Does History.js offer any substantial advantages over HTML5's window.history
nowadays? We're not interested in supporting/falling back to the HTML4 hashbang URLs.
History.js doesn't support anchors in pushState()
, while window.history
does. We need this feature so if there are no big reasons to use History.js instead of the native window.history
in HTML5-only mode, we'd rather go for the latter.
Yes - on their website they say:
Provide a cross-compatible experience for all HTML5 Browsers (they all implement the HTML5 >History API a little bit differently causing different behaviours and sometimes bugs - >History.js fixes this ensuring the experience is as expected / the same / great throughout >the HTML5 browsers)
Those differences are small, and googling wasn't enough to find them - I had to look in the source code - it seems that the main one is fixing the HTML5 functionality in safari.

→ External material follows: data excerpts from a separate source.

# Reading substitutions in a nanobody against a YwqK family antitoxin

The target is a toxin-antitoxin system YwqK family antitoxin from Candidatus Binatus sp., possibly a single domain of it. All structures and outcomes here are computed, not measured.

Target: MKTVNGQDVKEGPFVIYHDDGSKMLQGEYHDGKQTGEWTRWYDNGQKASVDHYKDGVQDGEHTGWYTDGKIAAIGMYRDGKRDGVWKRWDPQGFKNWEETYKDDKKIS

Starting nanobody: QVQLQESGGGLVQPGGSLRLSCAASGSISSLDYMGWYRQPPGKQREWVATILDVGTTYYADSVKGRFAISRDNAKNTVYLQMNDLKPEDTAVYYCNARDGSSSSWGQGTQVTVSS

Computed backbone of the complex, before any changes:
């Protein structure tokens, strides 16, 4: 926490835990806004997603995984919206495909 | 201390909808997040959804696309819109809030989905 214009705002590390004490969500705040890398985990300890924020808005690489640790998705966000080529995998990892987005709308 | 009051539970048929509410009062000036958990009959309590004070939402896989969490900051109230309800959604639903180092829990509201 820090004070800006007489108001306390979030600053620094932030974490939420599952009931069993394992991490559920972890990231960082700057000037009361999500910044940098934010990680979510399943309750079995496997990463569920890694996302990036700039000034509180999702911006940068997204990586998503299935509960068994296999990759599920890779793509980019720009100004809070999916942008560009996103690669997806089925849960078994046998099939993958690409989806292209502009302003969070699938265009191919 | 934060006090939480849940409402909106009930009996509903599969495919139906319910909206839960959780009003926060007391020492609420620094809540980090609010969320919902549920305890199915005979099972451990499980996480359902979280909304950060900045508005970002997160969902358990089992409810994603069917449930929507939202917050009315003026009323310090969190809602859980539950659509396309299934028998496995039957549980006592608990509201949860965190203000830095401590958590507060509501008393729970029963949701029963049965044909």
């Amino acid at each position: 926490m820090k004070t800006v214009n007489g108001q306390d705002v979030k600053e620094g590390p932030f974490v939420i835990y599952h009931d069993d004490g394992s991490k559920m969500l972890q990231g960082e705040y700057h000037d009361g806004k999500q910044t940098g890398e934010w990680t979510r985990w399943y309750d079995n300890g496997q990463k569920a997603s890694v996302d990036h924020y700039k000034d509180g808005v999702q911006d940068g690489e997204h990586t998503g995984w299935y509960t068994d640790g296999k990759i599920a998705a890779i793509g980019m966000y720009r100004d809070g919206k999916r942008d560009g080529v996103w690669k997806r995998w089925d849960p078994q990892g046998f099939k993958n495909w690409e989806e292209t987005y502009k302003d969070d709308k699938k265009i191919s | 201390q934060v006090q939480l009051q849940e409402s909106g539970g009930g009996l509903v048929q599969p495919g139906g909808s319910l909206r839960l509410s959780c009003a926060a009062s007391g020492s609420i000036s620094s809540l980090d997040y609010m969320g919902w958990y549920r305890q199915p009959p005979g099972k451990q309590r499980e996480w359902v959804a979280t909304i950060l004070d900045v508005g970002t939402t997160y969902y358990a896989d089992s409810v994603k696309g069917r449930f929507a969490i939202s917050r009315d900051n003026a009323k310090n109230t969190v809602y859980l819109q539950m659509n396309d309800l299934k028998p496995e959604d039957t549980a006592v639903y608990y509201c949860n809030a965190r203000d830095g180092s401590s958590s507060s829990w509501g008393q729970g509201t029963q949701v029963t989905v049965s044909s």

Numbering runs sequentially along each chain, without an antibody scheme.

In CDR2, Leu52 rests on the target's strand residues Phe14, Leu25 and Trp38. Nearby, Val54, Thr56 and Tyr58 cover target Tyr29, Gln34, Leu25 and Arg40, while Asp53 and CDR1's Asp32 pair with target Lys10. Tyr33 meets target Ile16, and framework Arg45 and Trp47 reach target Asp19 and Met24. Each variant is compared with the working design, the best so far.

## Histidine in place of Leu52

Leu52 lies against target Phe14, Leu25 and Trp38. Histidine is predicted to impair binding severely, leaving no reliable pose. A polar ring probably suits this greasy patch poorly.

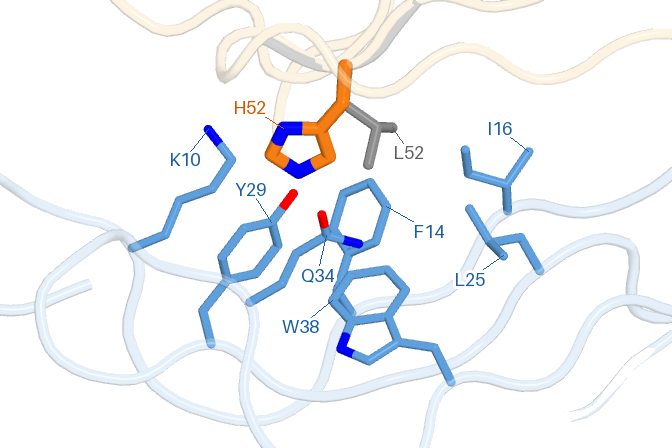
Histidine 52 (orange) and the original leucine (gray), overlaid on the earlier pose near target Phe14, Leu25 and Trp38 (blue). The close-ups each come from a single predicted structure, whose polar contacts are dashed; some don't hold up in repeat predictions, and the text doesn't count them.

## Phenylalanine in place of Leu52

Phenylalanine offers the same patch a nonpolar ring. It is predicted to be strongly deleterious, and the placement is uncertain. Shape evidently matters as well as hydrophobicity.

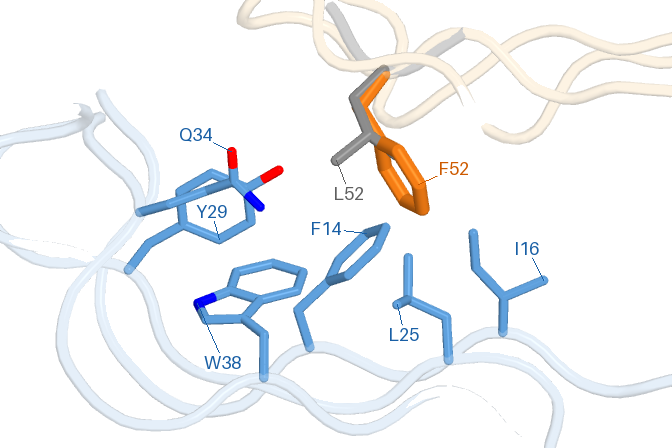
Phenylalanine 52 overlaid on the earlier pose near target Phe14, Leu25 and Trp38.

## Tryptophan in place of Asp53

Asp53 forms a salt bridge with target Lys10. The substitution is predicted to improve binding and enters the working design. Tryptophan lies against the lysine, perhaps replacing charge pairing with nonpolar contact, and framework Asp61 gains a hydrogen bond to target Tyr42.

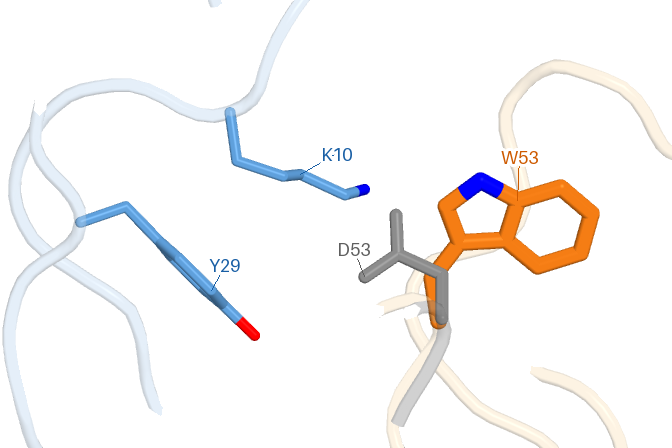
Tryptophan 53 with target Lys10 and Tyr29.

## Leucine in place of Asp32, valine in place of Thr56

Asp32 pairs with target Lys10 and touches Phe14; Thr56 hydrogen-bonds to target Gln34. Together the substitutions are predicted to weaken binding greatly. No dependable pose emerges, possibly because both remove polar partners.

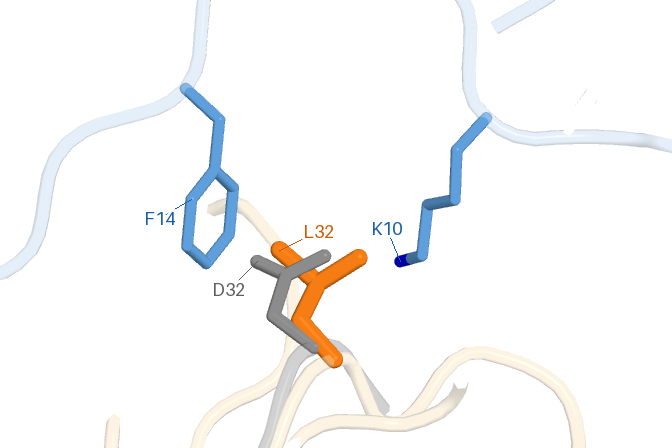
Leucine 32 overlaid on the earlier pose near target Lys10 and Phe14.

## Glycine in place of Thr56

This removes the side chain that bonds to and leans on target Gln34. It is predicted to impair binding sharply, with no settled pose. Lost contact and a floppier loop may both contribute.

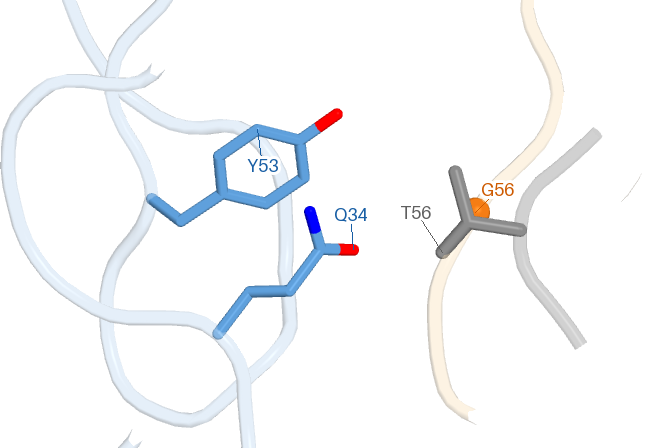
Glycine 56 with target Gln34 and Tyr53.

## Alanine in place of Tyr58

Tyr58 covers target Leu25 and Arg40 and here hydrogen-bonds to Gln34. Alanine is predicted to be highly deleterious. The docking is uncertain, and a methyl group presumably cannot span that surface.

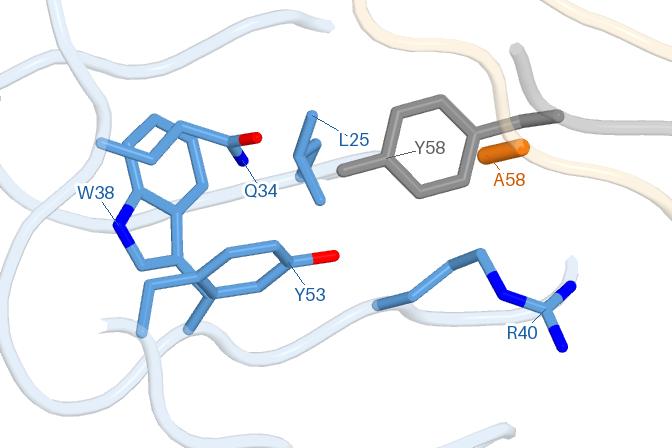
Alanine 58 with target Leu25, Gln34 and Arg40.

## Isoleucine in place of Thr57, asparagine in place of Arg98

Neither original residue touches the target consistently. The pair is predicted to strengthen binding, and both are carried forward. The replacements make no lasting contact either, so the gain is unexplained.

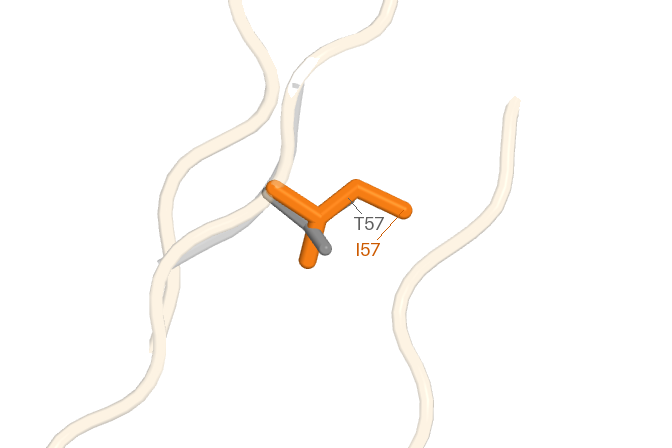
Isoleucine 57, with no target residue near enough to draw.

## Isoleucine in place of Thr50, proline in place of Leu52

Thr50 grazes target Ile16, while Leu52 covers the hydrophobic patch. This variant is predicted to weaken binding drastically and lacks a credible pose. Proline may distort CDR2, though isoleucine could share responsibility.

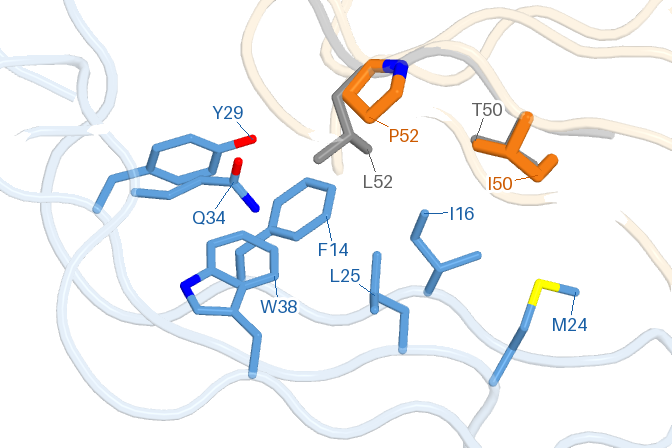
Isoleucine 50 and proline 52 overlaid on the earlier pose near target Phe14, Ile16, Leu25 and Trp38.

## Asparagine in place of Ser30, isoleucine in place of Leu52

There are two problems with the safari implementation - one is that history.back fails to return to a hash state set by location.hash which is susequently replaced by history.replaceState.
The second is that when busy safari will fail to apply state changes.
Relevant History.js source code:
History.bugs = {
/**
* Safari 5 and Safari iOS 4 fail to return to the correct state once a hash is replaced by a `replaceState` call
* https://bugs.webkit.org/show_bug.cgi?id=56249
*/
setHash: Boolean(!History.emulated.pushState && navigator.vendor === 'Apple Computer, Inc.' && /AppleWebKit\/5([0-2]|3[0-3])/.test(navigator.userAgent)),
/**
* Safari 5 and Safari iOS 4 sometimes fail to apply the state change under busy conditions
* https://bugs.webkit.org/show_bug.cgi?id=42940
*/
safariPoll: Boolean(!History.emulated.pushState && navigator.vendor === 'Apple Computer, Inc.' && /AppleWebKit\/5([0-2]|3[0-3])/.test(navigator.userAgent)),
So I guess your decision comes down to whether you care about Safari 5 and Safari IOS 4.